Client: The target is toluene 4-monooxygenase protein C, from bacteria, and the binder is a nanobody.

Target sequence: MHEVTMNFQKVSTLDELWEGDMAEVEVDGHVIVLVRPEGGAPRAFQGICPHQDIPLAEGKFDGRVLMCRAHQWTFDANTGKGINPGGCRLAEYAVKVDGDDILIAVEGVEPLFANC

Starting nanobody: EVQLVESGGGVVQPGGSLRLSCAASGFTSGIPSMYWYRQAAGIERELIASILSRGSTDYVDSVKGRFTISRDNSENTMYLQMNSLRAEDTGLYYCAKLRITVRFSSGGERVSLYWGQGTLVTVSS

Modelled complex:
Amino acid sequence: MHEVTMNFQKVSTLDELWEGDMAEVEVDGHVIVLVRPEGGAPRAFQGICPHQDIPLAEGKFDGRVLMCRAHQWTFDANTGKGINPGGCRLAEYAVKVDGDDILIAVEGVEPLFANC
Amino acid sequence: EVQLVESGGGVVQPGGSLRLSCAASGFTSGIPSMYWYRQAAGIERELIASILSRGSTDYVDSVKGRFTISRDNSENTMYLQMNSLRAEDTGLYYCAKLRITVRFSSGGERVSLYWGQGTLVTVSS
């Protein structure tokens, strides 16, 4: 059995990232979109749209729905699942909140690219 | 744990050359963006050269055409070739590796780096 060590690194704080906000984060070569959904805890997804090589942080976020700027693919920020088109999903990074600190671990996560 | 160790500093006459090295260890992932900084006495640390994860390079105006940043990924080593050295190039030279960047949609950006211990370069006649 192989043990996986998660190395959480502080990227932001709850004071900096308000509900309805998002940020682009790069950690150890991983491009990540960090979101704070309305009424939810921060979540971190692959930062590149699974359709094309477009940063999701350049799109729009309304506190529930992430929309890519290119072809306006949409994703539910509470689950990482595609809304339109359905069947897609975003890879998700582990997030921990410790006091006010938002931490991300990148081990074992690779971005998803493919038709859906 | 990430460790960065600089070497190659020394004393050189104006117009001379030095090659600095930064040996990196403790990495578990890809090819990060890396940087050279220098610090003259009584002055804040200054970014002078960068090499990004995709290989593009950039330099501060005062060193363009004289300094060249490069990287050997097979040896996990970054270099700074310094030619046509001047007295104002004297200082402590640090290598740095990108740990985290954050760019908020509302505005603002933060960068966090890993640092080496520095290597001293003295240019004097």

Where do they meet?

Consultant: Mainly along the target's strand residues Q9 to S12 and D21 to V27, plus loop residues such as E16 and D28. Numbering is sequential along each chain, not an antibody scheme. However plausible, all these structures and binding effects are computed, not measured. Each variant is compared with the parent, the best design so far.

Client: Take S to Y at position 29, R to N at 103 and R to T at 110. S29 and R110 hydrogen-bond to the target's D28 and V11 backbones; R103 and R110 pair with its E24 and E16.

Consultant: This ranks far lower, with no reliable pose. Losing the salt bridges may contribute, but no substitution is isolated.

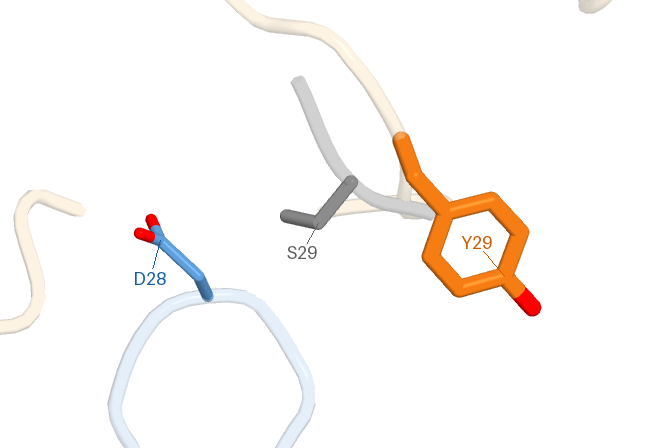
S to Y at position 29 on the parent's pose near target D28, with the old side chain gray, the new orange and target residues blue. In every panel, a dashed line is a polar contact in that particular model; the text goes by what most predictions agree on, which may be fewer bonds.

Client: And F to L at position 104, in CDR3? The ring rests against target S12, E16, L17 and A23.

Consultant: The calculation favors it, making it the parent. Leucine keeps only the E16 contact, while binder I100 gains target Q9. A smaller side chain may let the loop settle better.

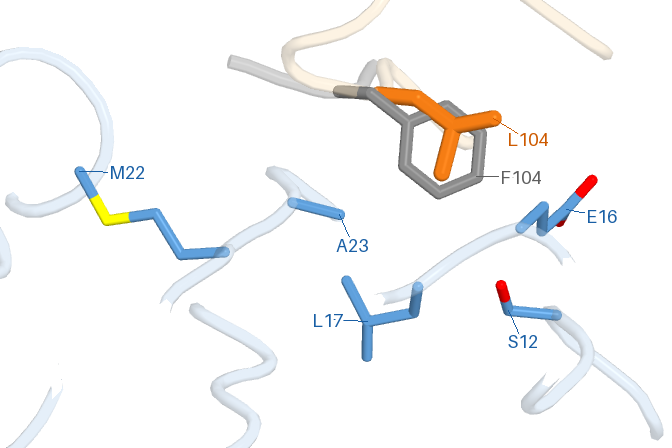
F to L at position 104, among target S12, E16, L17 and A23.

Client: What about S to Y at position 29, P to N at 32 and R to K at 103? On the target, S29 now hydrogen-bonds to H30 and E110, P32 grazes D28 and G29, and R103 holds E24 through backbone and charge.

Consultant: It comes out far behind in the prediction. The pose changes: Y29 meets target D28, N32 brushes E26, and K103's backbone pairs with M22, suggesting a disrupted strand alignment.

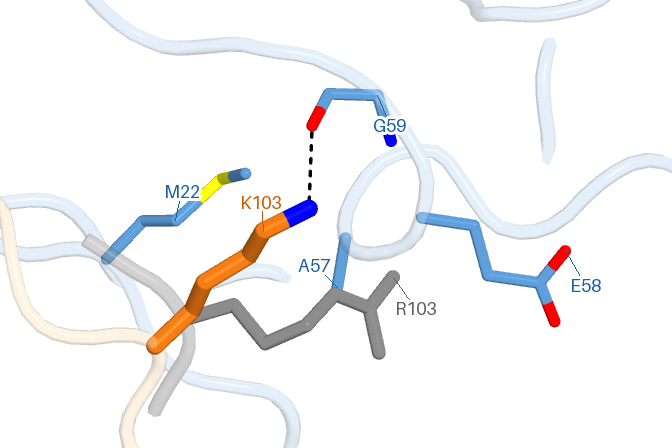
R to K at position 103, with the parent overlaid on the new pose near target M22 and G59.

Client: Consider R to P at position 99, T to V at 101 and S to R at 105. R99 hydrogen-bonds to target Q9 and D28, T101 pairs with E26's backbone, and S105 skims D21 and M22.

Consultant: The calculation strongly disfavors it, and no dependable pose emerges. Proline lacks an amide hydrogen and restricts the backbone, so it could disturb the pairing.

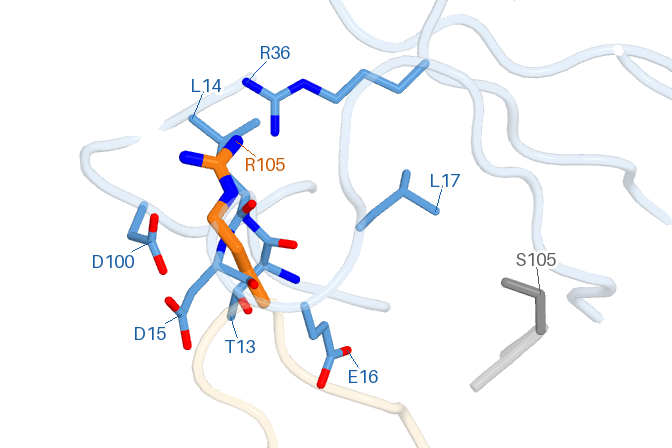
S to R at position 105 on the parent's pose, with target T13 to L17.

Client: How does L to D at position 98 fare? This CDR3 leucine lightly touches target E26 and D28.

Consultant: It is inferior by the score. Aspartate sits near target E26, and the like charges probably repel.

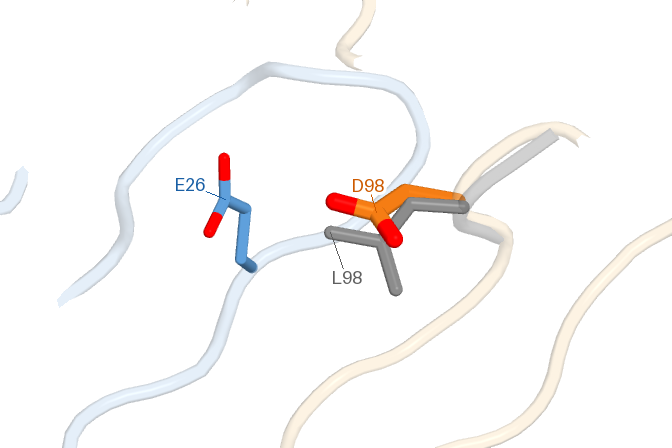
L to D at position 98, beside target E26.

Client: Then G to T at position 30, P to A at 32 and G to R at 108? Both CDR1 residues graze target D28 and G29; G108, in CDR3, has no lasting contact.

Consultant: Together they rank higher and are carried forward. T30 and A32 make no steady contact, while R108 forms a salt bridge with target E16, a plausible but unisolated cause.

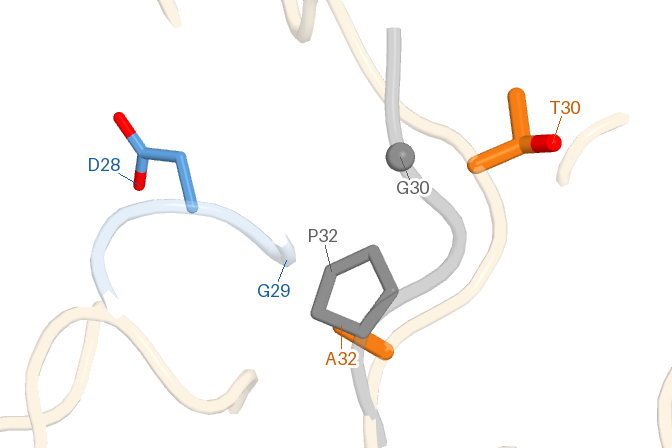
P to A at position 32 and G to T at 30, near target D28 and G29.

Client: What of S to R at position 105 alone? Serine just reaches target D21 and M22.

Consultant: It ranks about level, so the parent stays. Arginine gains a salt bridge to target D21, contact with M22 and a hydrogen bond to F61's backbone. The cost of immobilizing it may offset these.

------------

PROBLEM TO SOLVE: The lines from the one containing "Client: And F" through the final line of the data are to be repeated exactly, with both ends included and all pictures left out.

EXERCISE SOLUTION:
Client: And F to L at position 104, in CDR3? The ring rests against target S12, E16, L17 and A23.

Consultant: The calculation favors it, making it the parent. Leucine keeps only the E16 contact, while binder I100 gains target Q9. A smaller side chain may let the loop settle better.

F to L at position 104, among target S12, E16, L17 and A23.

Client: What about S to Y at position 29, P to N at 32 and R to K at 103? On the target, S29 now hydrogen-bonds to H30 and E110, P32 grazes D28 and G29, and R103 holds E24 through backbone and charge.

Consultant: It comes out far behind in the prediction. The pose changes: Y29 meets target D28, N32 brushes E26, and K103's backbone pairs with M22, suggesting a disrupted strand alignment.

R to K at position 103, with the parent overlaid on the new pose near target M22 and G59.

Client: Consider R to P at position 99, T to V at 101 and S to R at 105. R99 hydrogen-bonds to target Q9 and D28, T101 pairs with E26's backbone, and S105 skims D21 and M22.

Consultant: The calculation strongly disfavors it, and no dependable pose emerges. Proline lacks an amide hydrogen and restricts the backbone, so it could disturb the pairing.

S to R at position 105 on the parent's pose, with target T13 to L17.

Client: How does L to D at position 98 fare? This CDR3 leucine lightly touches target E26 and D28.

Consultant: It is inferior by the score. Aspartate sits near target E26, and the like charges probably repel.

L to D at position 98, beside target E26.

Client: Then G to T at position 30, P to A at 32 and G to R at 108? Both CDR1 residues graze target D28 and G29; G108, in CDR3, has no lasting contact.

Consultant: Together they rank higher and are carried forward. T30 and A32 make no steady contact, while R108 forms a salt bridge with target E16, a plausible but unisolated cause.

P to A at position 32 and G to T at 30, near target D28 and G29.

Client: What of S to R at position 105 alone? Serine just reaches target D21 and M22.

Consultant: It ranks about level, so the parent stays. Arginine gains a salt bridge to target D21, contact with M22 and a hydrogen bond to F61's backbone. The cost of immobilizing it may offset these.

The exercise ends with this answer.